Stephen Colbert and the End of “Stephen Colbert”
On October 17th, 2005, comedian Stephen Colbert introduced the persona “Stephen Colbert” on the first episode of The Colbert Report by also introducing to the world the concept of “Truthiness.” That bit (the full video’s here) not only resulted in “truthiness” becoming Merriam-Webster’s 2006 Word of the Year, but also introduced the “truthiness” of performance art to a mainstream American audience. What began as a broad caricature of a Bill O’Reilly-esque conservative TV pundit evolved over 9 years into a multidimensional character with elements of the real wit, charm, warmth, and unyielding mental sharpness of the real man. With news that Colbert will be leaving The Colbert Report at the end of 2014 to replace David Letterman as the host of the Late Show on CBS in 2015 comes great sadness on seeing “Stephen Colbert” the character come to an end, but we’ll still have the rest of the year to celebrate, appreciate, and understand what Stephen Colbert the performance artist truly accomplished.

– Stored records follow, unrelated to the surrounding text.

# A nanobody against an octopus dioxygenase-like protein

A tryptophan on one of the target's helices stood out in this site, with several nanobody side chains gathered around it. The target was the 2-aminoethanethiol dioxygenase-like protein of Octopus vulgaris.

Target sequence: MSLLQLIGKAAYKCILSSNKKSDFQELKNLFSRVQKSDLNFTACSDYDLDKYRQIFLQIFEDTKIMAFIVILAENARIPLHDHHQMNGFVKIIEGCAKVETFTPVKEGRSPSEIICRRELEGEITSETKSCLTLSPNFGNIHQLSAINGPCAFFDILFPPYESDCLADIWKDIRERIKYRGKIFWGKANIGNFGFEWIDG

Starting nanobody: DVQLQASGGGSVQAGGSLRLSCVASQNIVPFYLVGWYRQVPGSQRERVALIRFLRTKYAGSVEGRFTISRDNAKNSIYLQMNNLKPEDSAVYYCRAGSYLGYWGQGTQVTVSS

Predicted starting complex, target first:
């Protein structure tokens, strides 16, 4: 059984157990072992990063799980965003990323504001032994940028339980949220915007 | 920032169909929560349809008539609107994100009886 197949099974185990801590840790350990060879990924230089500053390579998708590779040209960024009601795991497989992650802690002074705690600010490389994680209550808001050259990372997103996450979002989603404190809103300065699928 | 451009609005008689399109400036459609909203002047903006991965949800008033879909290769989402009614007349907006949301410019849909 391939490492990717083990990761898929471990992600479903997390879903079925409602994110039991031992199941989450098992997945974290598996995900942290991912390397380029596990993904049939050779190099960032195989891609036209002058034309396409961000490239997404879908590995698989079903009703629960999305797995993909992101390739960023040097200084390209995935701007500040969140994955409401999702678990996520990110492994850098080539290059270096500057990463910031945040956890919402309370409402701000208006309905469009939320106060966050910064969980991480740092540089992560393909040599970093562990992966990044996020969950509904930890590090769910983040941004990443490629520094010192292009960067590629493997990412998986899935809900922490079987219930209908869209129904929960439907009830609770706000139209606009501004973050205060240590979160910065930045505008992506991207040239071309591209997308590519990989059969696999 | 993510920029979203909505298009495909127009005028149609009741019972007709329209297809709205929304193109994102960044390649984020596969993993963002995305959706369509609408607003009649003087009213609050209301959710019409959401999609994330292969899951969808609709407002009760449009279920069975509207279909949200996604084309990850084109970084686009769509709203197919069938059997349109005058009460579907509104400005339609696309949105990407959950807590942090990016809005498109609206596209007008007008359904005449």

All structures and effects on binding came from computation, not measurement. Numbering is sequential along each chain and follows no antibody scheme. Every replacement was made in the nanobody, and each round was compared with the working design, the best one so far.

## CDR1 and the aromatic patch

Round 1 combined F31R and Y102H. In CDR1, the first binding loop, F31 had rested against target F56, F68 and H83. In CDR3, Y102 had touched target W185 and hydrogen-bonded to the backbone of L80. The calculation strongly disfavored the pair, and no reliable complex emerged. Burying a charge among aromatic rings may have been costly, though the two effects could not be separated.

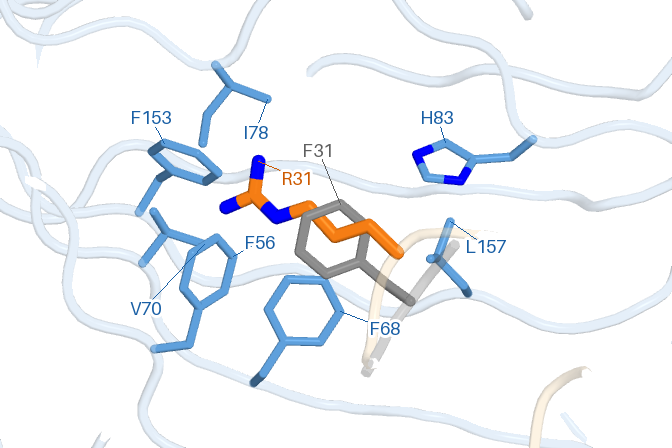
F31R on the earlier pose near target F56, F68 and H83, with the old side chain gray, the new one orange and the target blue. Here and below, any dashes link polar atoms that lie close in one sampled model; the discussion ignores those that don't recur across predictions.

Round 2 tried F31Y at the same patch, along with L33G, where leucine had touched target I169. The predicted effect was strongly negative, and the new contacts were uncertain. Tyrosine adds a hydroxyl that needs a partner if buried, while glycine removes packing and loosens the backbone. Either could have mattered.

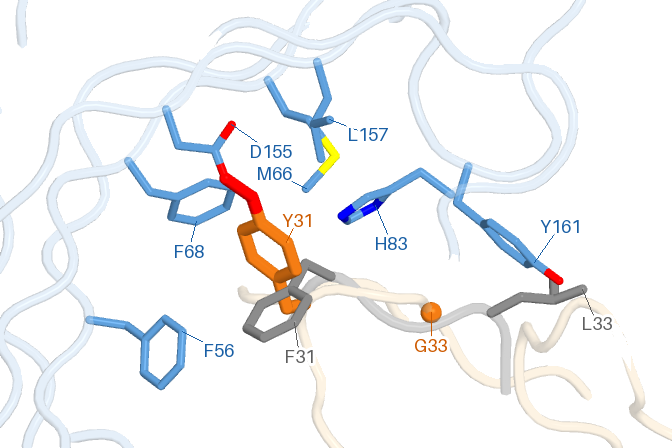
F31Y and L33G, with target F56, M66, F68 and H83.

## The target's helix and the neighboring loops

Any fan of The Colbert Report can rattle off all their favorite bits and moments from the show’s history, so I won’t list mine here. What set that show and that character off from the rest of contemporary comedy and television (including The Daily Show, where Colbert the comedian and a proto-Colbert character both got their big break) for me more than anything was the commitment of the show and its main figure. In addition to the standard celebrities hawking their latest projects, Colbert wielded the power of his famed “Colbert Bump” to bring authors, musicians, scientists, and thinkers to his viewers that otherwise could never have found an outlet to reach a mass audience. Just like the show’s commitment to smart and funny commentary on politics and society, that commitment to bringing smart arts and sciences to his audience embodied an unspoken mission statement to use the show for public good as well as public entertainment. It reminded me of the efforts of another bespectacled comedian, Steve Allen, who brought jazz and philosophy and almost even Lenny Bruce (who waged war against the “truthiness” of the 1950s) to his audience as well as laughs.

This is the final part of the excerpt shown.